Three large trials (ie, the Randomized Evaluation of Long-Term Anticoagulation Therapy [RE-LY], the Rivaroxaban Once Daily Oral Direct Factor Xa Inhibition Compared With Vitamin K Antagonism for Prevention of Stroke and Embolism Trial in Atrial Fibrillation [ROCKET-AF], and the Apixaban for Reduction in Stroke and Other Thromboembolic Events in Atrial Fibrillation [ARISTOTLE] trials)1–3 were recently published to test the efficacy and safety of new oral anticoagulants in preventing stroke and systemic embolism in patients with nonvalvular atrial fibrillation. The three studies, despite their important differences in design and clinical profile of the participants, consistently demonstrated at least noninferiority for both efficacy and safety for the newer anticoagulants (ie, dabigatran, rivaroxaban, apixaban) vs warfarin. Beyond the already emerged debate relative to the clinical application of the newer agents,4,5 there are further obscured points seeking clear answers in order to better evaluate whether there is a clinically relevant link between implemented randomized treatments and investigated outcome.
First, we should underline that the comparator drug was used at least suboptimally in all of the three studies, with ROCKET-AF scoring the less acceptable rate of anticoagulant therapeutic efficacy for warfarin as compared with both RE-LY and ARISTOTLE. In these lines, the new drugs were substantially compared with real-world warfarin misusage, and not to its optimal therapeutic potential, which is a mandatory requirement in the setting of randomized clinical trials. A step further, it would be quite interesting to know the pre-events international normalized ratio (INR) of patients in the arm of warfarin treatment in order to confirm or not the time-dependent causative associations between the randomized treatment and outcome. In our view, the time in therapeutic range used in prespecified studies’ analyses represents a by far vague approach to assess warfarin’s efficacy. By contrast, INR values in every single patient just before the occurrence of any outcome would reflect the individualized clinical relevant efficacy of warfarin.

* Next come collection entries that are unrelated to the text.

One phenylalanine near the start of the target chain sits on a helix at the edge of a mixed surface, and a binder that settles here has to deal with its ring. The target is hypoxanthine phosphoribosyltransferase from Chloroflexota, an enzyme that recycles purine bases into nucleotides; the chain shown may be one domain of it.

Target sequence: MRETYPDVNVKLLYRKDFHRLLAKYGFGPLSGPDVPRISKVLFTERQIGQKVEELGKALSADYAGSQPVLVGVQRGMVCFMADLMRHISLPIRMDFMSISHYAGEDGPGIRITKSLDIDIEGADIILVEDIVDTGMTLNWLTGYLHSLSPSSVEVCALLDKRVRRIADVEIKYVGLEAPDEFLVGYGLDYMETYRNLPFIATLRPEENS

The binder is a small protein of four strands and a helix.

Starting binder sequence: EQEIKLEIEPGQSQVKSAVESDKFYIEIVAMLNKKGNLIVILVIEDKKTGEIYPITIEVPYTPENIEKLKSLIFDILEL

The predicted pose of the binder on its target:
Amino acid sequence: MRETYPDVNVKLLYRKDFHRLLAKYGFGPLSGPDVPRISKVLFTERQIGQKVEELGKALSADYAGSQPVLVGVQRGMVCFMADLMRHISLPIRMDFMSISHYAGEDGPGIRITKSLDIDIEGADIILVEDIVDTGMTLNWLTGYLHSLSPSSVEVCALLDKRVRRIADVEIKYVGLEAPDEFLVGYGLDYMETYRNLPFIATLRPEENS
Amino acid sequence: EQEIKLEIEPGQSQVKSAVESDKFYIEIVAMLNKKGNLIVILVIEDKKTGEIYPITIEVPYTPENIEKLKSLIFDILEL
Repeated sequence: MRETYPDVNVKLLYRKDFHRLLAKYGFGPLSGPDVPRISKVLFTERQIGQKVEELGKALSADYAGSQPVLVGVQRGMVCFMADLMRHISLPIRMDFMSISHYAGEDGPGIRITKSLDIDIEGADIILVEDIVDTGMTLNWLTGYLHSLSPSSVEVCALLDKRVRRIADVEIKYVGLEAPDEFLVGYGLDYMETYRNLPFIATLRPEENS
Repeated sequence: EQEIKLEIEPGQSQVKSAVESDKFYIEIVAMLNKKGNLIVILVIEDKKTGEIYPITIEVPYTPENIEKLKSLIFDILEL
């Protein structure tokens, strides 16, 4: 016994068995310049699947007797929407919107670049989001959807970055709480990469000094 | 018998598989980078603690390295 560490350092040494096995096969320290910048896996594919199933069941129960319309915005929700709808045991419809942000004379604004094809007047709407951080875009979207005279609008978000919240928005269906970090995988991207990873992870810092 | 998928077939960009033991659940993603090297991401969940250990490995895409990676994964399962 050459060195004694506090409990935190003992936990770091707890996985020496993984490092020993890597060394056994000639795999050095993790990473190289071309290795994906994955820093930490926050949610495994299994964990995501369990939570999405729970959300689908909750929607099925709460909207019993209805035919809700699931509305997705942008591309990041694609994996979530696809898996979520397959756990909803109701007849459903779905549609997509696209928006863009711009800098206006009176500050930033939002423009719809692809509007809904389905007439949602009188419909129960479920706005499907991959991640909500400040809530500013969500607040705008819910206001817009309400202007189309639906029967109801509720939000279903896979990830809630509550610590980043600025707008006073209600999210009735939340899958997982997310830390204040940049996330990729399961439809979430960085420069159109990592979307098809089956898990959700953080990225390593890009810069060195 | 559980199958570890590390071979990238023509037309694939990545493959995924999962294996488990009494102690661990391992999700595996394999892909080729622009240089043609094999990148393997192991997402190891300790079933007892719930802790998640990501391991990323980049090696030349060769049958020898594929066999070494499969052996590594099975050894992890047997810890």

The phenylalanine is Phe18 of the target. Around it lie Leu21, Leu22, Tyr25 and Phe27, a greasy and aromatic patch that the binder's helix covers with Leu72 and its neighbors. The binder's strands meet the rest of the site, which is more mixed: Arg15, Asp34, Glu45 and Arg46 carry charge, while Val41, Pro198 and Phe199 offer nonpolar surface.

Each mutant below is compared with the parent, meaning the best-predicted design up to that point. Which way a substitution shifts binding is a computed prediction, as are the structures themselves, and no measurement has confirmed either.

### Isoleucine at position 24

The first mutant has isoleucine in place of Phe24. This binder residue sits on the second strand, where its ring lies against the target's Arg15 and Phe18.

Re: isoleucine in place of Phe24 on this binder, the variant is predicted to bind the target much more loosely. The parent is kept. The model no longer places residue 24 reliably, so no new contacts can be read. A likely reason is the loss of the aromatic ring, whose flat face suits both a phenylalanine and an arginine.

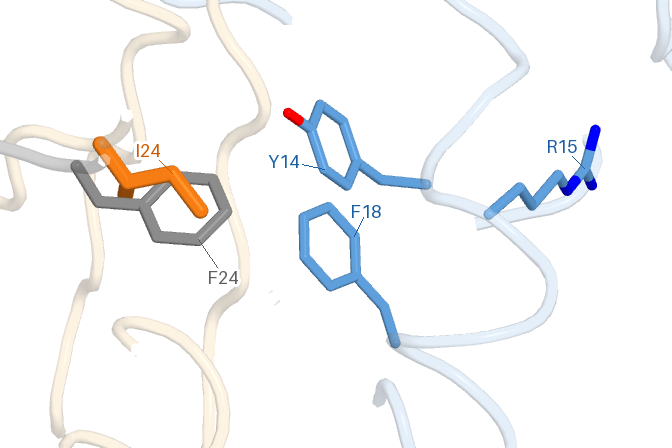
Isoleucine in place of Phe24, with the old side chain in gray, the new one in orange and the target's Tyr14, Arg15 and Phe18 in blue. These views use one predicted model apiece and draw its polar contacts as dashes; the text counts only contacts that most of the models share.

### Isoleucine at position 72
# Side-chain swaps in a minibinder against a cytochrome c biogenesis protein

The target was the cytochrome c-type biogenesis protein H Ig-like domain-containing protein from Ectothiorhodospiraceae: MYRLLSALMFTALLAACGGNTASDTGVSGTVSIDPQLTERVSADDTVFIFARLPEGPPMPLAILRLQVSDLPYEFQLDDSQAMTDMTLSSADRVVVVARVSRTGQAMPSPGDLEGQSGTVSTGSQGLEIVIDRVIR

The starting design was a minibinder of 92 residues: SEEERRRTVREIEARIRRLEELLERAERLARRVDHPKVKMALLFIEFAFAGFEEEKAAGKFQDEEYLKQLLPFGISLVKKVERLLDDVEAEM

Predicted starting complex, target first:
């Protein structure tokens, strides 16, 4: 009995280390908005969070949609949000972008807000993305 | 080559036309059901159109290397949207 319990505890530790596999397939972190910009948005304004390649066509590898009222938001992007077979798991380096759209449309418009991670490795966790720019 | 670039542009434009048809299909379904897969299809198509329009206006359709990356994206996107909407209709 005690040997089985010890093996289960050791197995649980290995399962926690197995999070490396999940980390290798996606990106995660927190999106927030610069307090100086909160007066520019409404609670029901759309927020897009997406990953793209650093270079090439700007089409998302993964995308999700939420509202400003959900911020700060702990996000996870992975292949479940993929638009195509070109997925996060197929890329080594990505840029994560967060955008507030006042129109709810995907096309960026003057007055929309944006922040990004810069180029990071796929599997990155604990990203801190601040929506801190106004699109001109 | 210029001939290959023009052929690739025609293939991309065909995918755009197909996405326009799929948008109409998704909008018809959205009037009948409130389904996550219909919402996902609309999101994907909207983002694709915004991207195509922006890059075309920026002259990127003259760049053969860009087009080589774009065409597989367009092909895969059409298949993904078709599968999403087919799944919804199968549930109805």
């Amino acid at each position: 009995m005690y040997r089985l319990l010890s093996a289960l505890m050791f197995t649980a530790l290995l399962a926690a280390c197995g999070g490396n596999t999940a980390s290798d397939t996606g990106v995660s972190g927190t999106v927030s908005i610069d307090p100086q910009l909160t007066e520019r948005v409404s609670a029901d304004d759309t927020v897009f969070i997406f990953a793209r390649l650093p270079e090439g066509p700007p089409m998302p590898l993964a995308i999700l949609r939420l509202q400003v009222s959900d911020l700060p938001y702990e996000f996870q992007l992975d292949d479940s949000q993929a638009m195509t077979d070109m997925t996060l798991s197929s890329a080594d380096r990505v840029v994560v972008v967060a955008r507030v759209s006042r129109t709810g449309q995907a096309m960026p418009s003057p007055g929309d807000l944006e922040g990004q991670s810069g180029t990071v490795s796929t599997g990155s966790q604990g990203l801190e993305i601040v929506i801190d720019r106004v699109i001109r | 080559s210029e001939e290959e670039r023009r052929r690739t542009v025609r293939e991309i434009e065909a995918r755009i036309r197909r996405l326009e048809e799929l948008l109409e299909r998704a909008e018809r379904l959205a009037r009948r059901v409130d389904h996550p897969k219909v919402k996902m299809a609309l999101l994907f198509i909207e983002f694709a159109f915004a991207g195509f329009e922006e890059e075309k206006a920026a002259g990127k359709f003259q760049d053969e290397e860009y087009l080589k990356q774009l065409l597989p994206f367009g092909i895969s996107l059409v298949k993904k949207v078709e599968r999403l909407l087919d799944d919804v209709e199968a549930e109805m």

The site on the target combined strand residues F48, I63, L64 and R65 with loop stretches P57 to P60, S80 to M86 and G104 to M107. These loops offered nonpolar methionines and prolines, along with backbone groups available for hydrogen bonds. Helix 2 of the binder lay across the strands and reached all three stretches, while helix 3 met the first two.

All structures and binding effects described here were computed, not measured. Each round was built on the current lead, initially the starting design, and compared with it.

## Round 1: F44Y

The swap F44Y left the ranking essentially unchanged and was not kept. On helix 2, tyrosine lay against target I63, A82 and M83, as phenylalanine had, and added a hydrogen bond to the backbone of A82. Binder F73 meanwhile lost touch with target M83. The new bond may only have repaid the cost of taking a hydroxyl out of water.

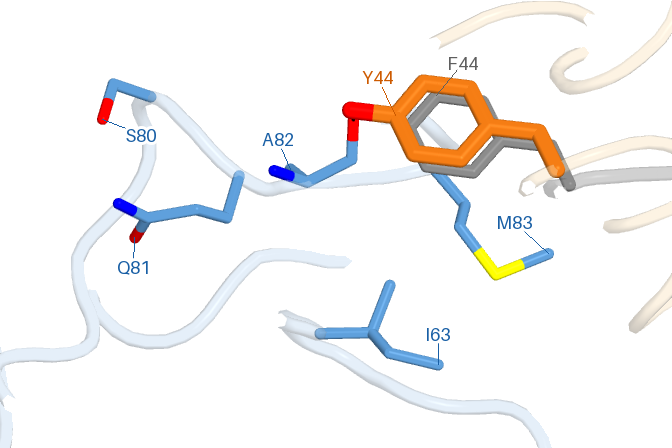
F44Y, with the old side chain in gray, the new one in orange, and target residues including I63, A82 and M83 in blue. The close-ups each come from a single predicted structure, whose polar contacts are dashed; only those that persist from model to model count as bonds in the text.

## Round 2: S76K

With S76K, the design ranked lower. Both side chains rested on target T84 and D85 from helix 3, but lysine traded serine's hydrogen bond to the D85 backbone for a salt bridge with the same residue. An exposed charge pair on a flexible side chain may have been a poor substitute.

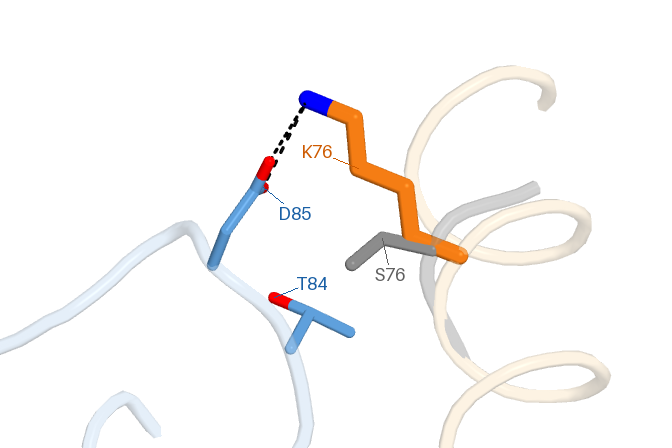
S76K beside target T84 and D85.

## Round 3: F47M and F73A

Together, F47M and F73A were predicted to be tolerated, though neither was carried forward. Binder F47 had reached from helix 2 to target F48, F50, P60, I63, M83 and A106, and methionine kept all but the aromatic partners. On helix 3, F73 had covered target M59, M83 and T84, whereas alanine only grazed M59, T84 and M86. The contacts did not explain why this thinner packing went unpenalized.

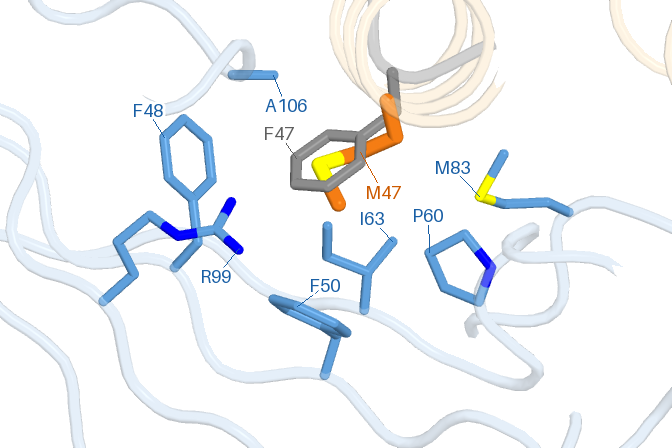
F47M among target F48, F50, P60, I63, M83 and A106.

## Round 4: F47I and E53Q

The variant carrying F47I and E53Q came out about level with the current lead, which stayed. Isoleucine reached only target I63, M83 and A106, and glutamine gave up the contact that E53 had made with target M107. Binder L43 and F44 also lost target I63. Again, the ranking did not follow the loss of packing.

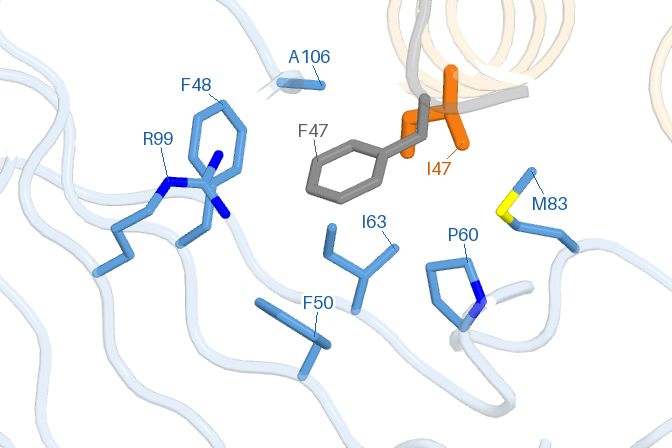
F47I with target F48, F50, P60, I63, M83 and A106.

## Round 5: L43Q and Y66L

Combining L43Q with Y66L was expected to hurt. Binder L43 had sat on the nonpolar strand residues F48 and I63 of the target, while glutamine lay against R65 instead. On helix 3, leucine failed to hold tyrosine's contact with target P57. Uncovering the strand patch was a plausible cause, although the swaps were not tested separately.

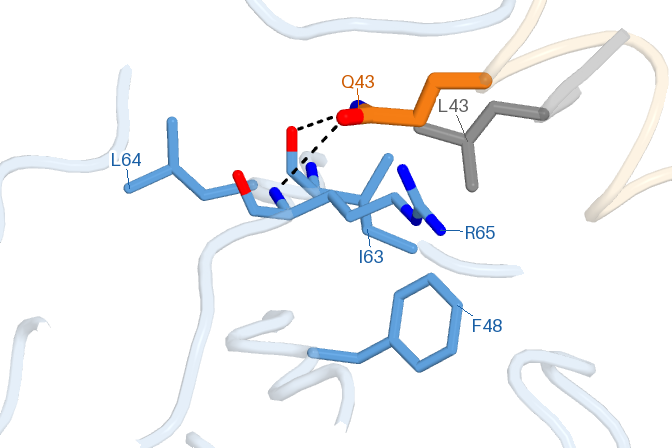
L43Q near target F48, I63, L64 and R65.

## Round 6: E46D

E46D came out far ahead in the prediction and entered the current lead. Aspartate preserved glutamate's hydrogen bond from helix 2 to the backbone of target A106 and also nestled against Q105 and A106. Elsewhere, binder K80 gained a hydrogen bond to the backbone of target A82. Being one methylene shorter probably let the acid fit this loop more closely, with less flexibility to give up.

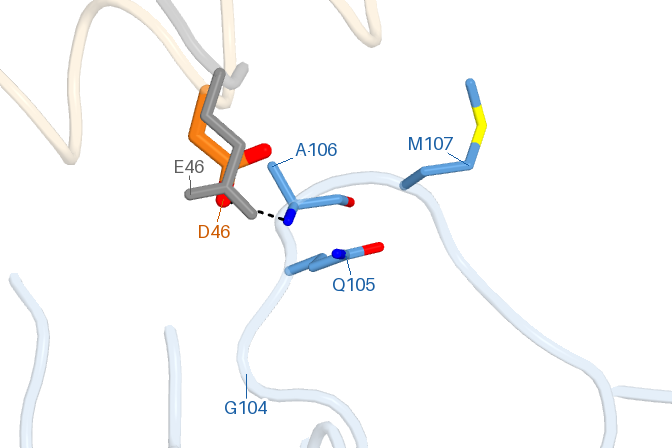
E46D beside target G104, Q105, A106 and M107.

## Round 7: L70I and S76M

Second, in all studies it is reported that participants had their blood pressure (BP) controlled at baseline. However, no information is provided for both BP control rate and BP levels during the follow-up period, since stroke and bleedings are strongly correlated with BP-oriented measures. It might be that participants randomized in the two treatment arms had unequal control of their BP at least in the period around the occurrence of the outcome. The same discussion is also applicable for participants with diabetes mellitus. Did all of the participants have their plasma glucose well controlled or eventual hypoglycemic phenomena interfered with the outcome under investigation? Taken together, the above inadequate control of clinically relevant outcome confounders might have seriously biased the results.
Third, it is already proven that the new drugs demonstrated interactions with other drugs at the level of intestinal epithelium (ie, glycoprotein 1).6 Accordingly, it would be interesting to know the coadministration of drugs affecting the bioavailability of the new anticoagulants and possibly project correlations of their implementation with adverse outcomes.
Finally, all three studies recruited patients older than 80 years; however, in clinical practice, a huge number of patients with nonvalvular atrial fibrillation reside in the age range of the very elderly (>80 years). Extending the findings of these trials in very elderly patients with an enhanced burden of cardiovascular risk and comorbidities at least represents a foggy clinical suggestion.
We steadily believe that projecting studies that evaluate hard clinical end points with suboptimal evaluation and management of the underlying traditional cardiovascular risk factors seriously questions the merit of the results. A second look and analysis of the results is mandatory in order to assess the impact of parameters not taken into consideration in the original release of the “new anticoagulation era” studies.
Beyond all of these remarks, the new drugs for nonvalvular atrial fibrillation promise to overcome the limitations related to warfarin-related anticoagulation strategy. At present, whether these drugs would demonstrate adequate efficacy and safety in real-world clinical practice remains yet undefined.